Voltei a estar com Chávez tempos depois, na inauguração do linhão de Guri, que levou energia a Boa Vista, em Roraima.

Me recordo que ele estava ao lado de Fidel Castro, então completando 75 anos naquele dia.

Recentemente, em novembro de 2009, retornei à Venezuela, aonde me reuni com ministros, parlamentares, jornalistas e acadêmicos.

Na ocasião, coordenava uma missão externa da Câmara dos Deputados, que também visitou o Equador e a Colômbia, quando estivemos com os presidentes Rafael Correa e Álvaro Uribe.

O objetivo da missão era tratar do uso de bases militares colombianas pelos EUA, tema que deflagrou uma crise regional que envolveu o Brasil.
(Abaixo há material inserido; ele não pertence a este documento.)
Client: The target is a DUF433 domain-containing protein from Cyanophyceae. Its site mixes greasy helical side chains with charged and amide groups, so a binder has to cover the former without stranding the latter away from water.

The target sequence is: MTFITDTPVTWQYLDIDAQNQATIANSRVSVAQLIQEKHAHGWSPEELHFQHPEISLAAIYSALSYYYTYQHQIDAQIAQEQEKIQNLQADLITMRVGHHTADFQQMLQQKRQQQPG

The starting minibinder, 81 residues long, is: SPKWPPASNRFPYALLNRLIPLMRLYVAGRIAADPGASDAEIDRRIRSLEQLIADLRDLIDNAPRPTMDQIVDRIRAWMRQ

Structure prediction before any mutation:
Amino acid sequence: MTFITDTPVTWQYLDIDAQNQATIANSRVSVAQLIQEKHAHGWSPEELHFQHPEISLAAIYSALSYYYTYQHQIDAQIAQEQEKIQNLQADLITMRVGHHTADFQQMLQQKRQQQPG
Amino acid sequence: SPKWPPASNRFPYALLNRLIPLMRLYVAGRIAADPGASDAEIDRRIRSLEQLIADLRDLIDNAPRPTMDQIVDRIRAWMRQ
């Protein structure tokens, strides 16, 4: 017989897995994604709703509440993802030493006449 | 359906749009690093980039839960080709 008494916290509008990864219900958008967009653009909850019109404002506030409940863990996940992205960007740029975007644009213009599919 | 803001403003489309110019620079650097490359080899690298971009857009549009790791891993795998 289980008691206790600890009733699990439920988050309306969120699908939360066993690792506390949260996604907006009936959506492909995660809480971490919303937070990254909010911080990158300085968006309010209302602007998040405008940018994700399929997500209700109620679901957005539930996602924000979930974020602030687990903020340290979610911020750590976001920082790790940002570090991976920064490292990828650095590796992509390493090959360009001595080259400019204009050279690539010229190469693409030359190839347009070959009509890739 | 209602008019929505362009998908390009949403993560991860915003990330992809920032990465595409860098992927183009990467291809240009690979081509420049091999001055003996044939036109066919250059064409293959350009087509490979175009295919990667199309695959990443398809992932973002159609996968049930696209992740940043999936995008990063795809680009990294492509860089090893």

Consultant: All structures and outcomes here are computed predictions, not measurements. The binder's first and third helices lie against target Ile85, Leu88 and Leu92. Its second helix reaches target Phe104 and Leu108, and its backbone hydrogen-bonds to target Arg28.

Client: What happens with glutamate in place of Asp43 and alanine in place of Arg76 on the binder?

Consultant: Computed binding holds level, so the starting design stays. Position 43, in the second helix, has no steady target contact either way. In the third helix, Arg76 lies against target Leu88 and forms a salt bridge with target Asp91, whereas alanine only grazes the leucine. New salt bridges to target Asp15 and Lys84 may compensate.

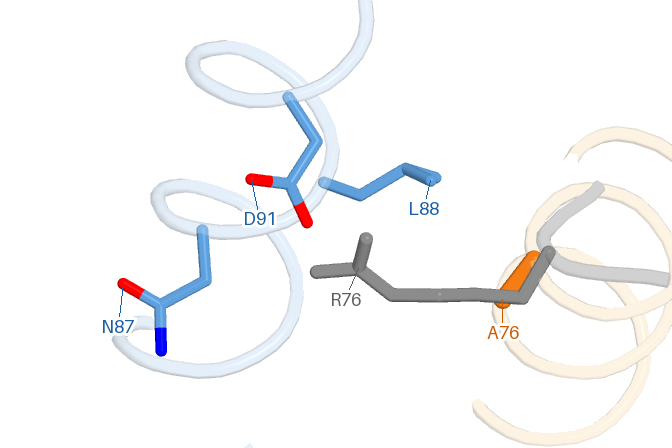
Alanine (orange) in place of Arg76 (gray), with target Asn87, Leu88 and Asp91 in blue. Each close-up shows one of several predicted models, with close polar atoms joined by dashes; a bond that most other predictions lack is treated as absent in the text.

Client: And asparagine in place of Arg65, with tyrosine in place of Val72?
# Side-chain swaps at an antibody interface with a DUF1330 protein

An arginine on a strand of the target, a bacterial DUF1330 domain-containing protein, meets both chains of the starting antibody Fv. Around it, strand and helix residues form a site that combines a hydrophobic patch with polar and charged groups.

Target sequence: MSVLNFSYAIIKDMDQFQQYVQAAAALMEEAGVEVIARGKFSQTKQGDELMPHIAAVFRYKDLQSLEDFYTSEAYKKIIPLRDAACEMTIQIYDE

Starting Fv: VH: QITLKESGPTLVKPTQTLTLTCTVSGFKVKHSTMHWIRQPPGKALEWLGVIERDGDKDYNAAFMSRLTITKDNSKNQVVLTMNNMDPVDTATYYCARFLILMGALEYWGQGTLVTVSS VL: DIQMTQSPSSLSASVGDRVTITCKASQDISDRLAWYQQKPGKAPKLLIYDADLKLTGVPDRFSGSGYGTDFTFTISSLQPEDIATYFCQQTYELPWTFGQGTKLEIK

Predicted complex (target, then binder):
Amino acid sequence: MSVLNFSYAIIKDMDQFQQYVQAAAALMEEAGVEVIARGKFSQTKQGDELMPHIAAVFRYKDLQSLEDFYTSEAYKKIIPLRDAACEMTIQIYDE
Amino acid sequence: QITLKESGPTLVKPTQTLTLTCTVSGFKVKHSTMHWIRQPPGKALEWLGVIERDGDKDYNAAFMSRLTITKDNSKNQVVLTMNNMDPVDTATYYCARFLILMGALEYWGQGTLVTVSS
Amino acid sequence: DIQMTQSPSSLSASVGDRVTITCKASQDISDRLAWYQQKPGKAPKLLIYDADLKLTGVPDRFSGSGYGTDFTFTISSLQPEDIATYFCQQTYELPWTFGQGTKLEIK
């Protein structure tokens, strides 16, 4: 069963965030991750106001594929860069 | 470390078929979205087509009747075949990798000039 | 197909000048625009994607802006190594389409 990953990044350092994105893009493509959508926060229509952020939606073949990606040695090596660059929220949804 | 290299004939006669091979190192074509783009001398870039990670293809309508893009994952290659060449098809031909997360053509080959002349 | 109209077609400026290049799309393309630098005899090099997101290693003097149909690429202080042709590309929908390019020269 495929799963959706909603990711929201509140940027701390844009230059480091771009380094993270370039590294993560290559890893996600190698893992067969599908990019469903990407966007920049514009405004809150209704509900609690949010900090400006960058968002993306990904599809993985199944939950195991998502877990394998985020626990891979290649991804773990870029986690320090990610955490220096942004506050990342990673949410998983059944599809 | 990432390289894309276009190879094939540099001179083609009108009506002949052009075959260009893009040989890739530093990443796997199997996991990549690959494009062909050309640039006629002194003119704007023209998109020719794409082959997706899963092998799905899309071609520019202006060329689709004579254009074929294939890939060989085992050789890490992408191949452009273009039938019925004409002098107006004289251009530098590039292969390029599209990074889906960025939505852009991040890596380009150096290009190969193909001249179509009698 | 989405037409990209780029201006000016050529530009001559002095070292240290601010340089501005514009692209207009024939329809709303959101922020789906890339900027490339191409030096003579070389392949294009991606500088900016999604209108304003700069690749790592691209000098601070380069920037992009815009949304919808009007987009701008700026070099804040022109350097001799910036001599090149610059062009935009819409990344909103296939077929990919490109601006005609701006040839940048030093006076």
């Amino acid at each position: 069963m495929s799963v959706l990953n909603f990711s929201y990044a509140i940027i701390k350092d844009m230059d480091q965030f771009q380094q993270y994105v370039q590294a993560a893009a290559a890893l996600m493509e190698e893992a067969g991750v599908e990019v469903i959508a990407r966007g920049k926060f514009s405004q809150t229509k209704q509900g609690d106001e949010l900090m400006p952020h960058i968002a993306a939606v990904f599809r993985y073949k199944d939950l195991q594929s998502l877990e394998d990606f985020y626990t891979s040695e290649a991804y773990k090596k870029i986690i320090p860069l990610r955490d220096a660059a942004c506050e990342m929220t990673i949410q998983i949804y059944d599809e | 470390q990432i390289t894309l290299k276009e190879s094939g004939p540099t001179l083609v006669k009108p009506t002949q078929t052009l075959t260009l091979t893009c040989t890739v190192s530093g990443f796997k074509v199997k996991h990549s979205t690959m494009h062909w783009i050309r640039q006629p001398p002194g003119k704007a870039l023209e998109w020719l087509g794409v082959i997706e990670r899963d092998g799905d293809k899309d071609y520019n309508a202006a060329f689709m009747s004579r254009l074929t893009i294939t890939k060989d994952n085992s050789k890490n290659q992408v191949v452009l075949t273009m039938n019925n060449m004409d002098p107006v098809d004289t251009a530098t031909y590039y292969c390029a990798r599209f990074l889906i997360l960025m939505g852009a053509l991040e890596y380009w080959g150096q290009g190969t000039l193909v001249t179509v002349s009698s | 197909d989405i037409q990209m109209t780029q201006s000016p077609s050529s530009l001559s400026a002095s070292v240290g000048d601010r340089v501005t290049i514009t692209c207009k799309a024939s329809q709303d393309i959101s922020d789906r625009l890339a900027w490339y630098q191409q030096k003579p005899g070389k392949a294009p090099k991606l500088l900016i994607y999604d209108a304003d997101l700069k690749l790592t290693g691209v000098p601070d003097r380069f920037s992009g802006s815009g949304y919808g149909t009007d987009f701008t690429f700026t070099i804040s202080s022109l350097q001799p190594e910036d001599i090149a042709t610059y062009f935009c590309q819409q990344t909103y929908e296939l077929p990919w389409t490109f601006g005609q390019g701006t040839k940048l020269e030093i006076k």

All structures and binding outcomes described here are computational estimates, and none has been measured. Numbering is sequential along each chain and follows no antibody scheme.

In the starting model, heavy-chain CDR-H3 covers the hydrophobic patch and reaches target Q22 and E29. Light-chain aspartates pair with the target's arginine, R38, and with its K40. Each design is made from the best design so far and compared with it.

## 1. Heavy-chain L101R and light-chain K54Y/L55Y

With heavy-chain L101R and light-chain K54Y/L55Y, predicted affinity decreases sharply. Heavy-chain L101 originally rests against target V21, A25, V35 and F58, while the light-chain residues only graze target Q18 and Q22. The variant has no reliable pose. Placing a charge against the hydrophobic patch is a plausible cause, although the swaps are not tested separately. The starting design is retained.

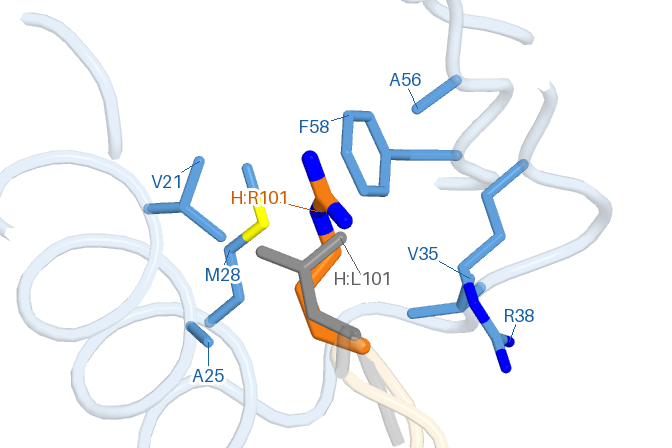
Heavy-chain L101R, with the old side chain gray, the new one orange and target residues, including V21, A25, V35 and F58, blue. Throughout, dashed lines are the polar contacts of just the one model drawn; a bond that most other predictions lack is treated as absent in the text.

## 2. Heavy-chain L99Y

À época que o encontrei pela primeira vez, Chávez ainda não tinha sido salvo pelo governo FHC quando, em dezembro de 2002, enviamos um navio de combustível que furou o bloqueio dos grevistas da PDVSA, a petroleira venezuelana, que o ameaçava com um colapso dos transportes.

Depois desse episódio, a oposição desfechou um golpe, como ele mesmo tentara em 1992, fechou o Congresso venezuelano e o mandou preso para uma ilha oceânica.

De lá, ele saiu dias depois e quebrou a espinha dorsal dos grevistas e oposição.

Esta, num gesto suicida, boicotou as eleições gerais de 2004, abrindo espaço para o predomínio total do presidente Chávez.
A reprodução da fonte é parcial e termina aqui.